▶ Work to complete
Reproduce every record below word for word and include no pictures.
===== Data
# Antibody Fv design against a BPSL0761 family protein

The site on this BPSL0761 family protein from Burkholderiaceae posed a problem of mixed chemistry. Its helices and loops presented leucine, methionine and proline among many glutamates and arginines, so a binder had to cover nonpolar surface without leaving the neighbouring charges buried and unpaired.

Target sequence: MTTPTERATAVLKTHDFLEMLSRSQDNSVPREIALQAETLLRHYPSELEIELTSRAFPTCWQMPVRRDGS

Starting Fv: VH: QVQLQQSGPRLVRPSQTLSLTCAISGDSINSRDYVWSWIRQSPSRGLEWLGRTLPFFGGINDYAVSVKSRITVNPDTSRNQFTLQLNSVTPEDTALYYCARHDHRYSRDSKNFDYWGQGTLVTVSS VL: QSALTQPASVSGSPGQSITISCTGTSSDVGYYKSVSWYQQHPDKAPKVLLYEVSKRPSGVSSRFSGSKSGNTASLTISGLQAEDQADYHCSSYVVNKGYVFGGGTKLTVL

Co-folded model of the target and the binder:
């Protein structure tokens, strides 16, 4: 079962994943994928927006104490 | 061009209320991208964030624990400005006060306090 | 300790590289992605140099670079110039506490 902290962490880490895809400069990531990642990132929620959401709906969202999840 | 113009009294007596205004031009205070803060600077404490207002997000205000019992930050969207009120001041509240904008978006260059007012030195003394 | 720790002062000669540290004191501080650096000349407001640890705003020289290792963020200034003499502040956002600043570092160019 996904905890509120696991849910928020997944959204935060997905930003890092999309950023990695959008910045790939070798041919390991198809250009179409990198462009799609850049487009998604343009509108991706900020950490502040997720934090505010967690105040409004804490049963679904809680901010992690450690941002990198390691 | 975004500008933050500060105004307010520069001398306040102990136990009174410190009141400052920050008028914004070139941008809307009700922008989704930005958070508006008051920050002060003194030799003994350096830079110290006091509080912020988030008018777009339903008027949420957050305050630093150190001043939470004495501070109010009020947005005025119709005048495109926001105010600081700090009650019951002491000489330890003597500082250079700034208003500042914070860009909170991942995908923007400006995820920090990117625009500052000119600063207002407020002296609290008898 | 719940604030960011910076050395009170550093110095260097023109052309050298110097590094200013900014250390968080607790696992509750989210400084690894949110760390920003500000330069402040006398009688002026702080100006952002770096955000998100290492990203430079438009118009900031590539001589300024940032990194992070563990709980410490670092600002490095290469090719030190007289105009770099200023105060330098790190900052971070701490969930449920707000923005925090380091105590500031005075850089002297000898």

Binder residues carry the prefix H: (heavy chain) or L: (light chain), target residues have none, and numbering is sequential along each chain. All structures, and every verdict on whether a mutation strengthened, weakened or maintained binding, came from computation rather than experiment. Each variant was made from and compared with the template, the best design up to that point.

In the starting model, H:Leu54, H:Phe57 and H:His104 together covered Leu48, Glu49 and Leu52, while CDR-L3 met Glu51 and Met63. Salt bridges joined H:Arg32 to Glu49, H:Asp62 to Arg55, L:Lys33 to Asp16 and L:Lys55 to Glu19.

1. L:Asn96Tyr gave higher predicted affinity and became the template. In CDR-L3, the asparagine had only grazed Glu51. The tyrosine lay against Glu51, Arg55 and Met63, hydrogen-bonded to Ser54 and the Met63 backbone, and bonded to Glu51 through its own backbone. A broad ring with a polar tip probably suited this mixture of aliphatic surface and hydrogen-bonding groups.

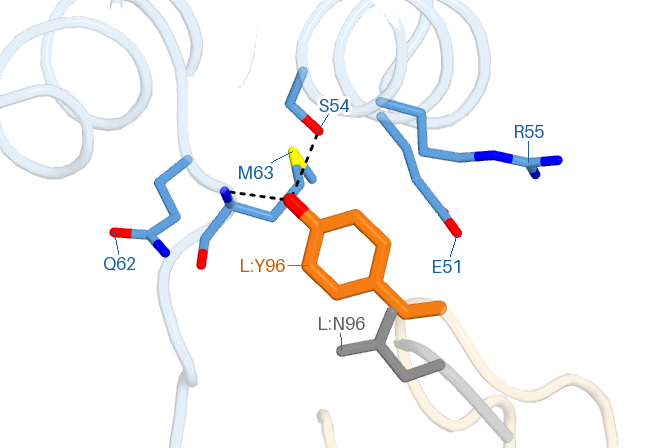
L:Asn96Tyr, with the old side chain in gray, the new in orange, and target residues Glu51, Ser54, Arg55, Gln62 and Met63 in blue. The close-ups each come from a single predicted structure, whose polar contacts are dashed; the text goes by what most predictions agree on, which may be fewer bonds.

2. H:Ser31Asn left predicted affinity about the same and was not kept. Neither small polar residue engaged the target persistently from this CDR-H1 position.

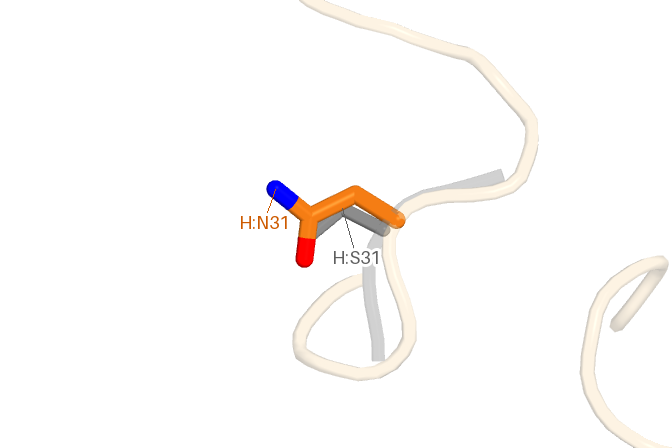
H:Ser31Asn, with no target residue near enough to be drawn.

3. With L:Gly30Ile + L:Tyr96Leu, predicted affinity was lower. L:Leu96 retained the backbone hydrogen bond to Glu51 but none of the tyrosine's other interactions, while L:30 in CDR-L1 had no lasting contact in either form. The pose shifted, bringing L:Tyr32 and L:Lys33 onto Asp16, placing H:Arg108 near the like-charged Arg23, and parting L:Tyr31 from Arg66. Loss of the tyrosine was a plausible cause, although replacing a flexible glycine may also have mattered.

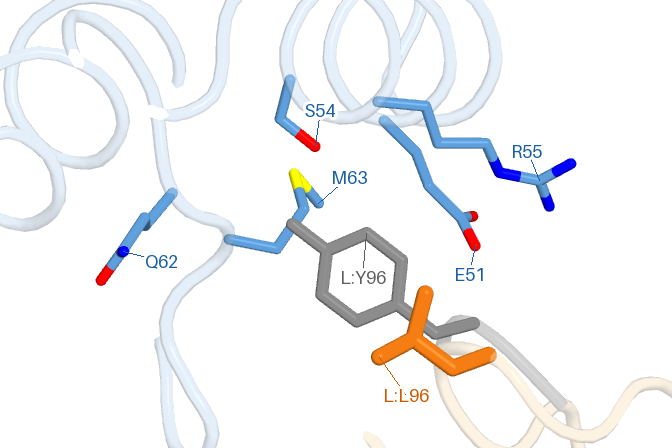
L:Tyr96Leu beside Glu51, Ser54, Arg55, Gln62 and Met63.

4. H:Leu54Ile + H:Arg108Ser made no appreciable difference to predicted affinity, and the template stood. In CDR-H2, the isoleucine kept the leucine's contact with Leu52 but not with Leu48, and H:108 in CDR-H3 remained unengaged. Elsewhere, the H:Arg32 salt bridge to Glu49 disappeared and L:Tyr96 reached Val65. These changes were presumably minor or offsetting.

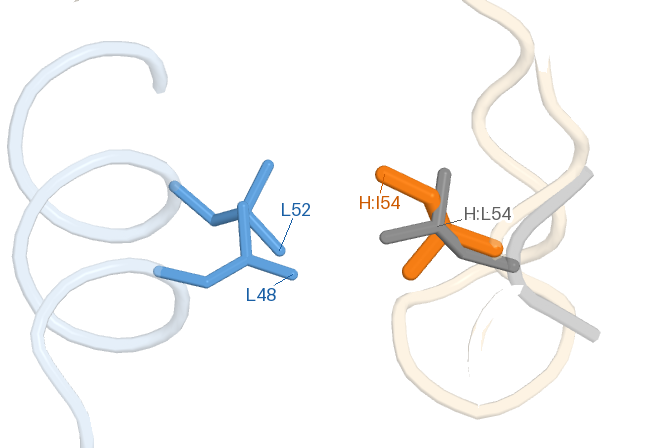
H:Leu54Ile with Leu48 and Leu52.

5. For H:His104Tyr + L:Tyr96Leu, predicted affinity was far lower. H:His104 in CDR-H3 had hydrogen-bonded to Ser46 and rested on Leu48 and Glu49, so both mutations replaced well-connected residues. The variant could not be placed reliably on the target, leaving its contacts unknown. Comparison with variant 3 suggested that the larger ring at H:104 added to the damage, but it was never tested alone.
==========
▶ Response to the exercise
# Antibody Fv design against a BPSL0761 family protein

The site on this BPSL0761 family protein from Burkholderiaceae posed a problem of mixed chemistry. Its helices and loops presented leucine, methionine and proline among many glutamates and arginines, so a binder had to cover nonpolar surface without leaving the neighbouring charges buried and unpaired.

Target sequence: MTTPTERATAVLKTHDFLEMLSRSQDNSVPREIALQAETLLRHYPSELEIELTSRAFPTCWQMPVRRDGS

Starting Fv: VH: QVQLQQSGPRLVRPSQTLSLTCAISGDSINSRDYVWSWIRQSPSRGLEWLGRTLPFFGGINDYAVSVKSRITVNPDTSRNQFTLQLNSVTPEDTALYYCARHDHRYSRDSKNFDYWGQGTLVTVSS VL: QSALTQPASVSGSPGQSITISCTGTSSDVGYYKSVSWYQQHPDKAPKVLLYEVSKRPSGVSSRFSGSKSGNTASLTISGLQAEDQADYHCSSYVVNKGYVFGGGTKLTVL

Co-folded model of the target and the binder:
């Protein structure tokens, strides 16, 4: 079962994943994928927006104490 | 061009209320991208964030624990400005006060306090 | 300790590289992605140099670079110039506490 902290962490880490895809400069990531990642990132929620959401709906969202999840 | 113009009294007596205004031009205070803060600077404490207002997000205000019992930050969207009120001041509240904008978006260059007012030195003394 | 720790002062000669540290004191501080650096000349407001640890705003020289290792963020200034003499502040956002600043570092160019 996904905890509120696991849910928020997944959204935060997905930003890092999309950023990695959008910045790939070798041919390991198809250009179409990198462009799609850049487009998604343009509108991706900020950490502040997720934090505010967690105040409004804490049963679904809680901010992690450690941002990198390691 | 975004500008933050500060105004307010520069001398306040102990136990009174410190009141400052920050008028914004070139941008809307009700922008989704930005958070508006008051920050002060003194030799003994350096830079110290006091509080912020988030008018777009339903008027949420957050305050630093150190001043939470004495501070109010009020947005005025119709005048495109926001105010600081700090009650019951002491000489330890003597500082250079700034208003500042914070860009909170991942995908923007400006995820920090990117625009500052000119600063207002407020002296609290008898 | 719940604030960011910076050395009170550093110095260097023109052309050298110097590094200013900014250390968080607790696992509750989210400084690894949110760390920003500000330069402040006398009688002026702080100006952002770096955000998100290492990203430079438009118009900031590539001589300024940032990194992070563990709980410490670092600002490095290469090719030190007289105009770099200023105060330098790190900052971070701490969930449920707000923005925090380091105590500031005075850089002297000898």

Binder residues carry the prefix H: (heavy chain) or L: (light chain), target residues have none, and numbering is sequential along each chain. All structures, and every verdict on whether a mutation strengthened, weakened or maintained binding, came from computation rather than experiment. Each variant was made from and compared with the template, the best design up to that point.

In the starting model, H:Leu54, H:Phe57 and H:His104 together covered Leu48, Glu49 and Leu52, while CDR-L3 met Glu51 and Met63. Salt bridges joined H:Arg32 to Glu49, H:Asp62 to Arg55, L:Lys33 to Asp16 and L:Lys55 to Glu19.

1. L:Asn96Tyr gave higher predicted affinity and became the template. In CDR-L3, the asparagine had only grazed Glu51. The tyrosine lay against Glu51, Arg55 and Met63, hydrogen-bonded to Ser54 and the Met63 backbone, and bonded to Glu51 through its own backbone. A broad ring with a polar tip probably suited this mixture of aliphatic surface and hydrogen-bonding groups.

L:Asn96Tyr, with the old side chain in gray, the new in orange, and target residues Glu51, Ser54, Arg55, Gln62 and Met63 in blue. The close-ups each come from a single predicted structure, whose polar contacts are dashed; the text goes by what most predictions agree on, which may be fewer bonds.

2. H:Ser31Asn left predicted affinity about the same and was not kept. Neither small polar residue engaged the target persistently from this CDR-H1 position.

H:Ser31Asn, with no target residue near enough to be drawn.

3. With L:Gly30Ile + L:Tyr96Leu, predicted affinity was lower. L:Leu96 retained the backbone hydrogen bond to Glu51 but none of the tyrosine's other interactions, while L:30 in CDR-L1 had no lasting contact in either form. The pose shifted, bringing L:Tyr32 and L:Lys33 onto Asp16, placing H:Arg108 near the like-charged Arg23, and parting L:Tyr31 from Arg66. Loss of the tyrosine was a plausible cause, although replacing a flexible glycine may also have mattered.

L:Tyr96Leu beside Glu51, Ser54, Arg55, Gln62 and Met63.

4. H:Leu54Ile + H:Arg108Ser made no appreciable difference to predicted affinity, and the template stood. In CDR-H2, the isoleucine kept the leucine's contact with Leu52 but not with Leu48, and H:108 in CDR-H3 remained unengaged. Elsewhere, the H:Arg32 salt bridge to Glu49 disappeared and L:Tyr96 reached Val65. These changes were presumably minor or offsetting.

H:Leu54Ile with Leu48 and Leu52.

5. For H:His104Tyr + L:Tyr96Leu, predicted affinity was far lower. H:His104 in CDR-H3 had hydrogen-bonded to Ser46 and rested on Leu48 and Glu49, so both mutations replaced well-connected residues. The variant could not be placed reliably on the target, leaving its contacts unknown. Comparison with variant 3 suggested that the larger ring at H:104 added to the damage, but it was never tested alone.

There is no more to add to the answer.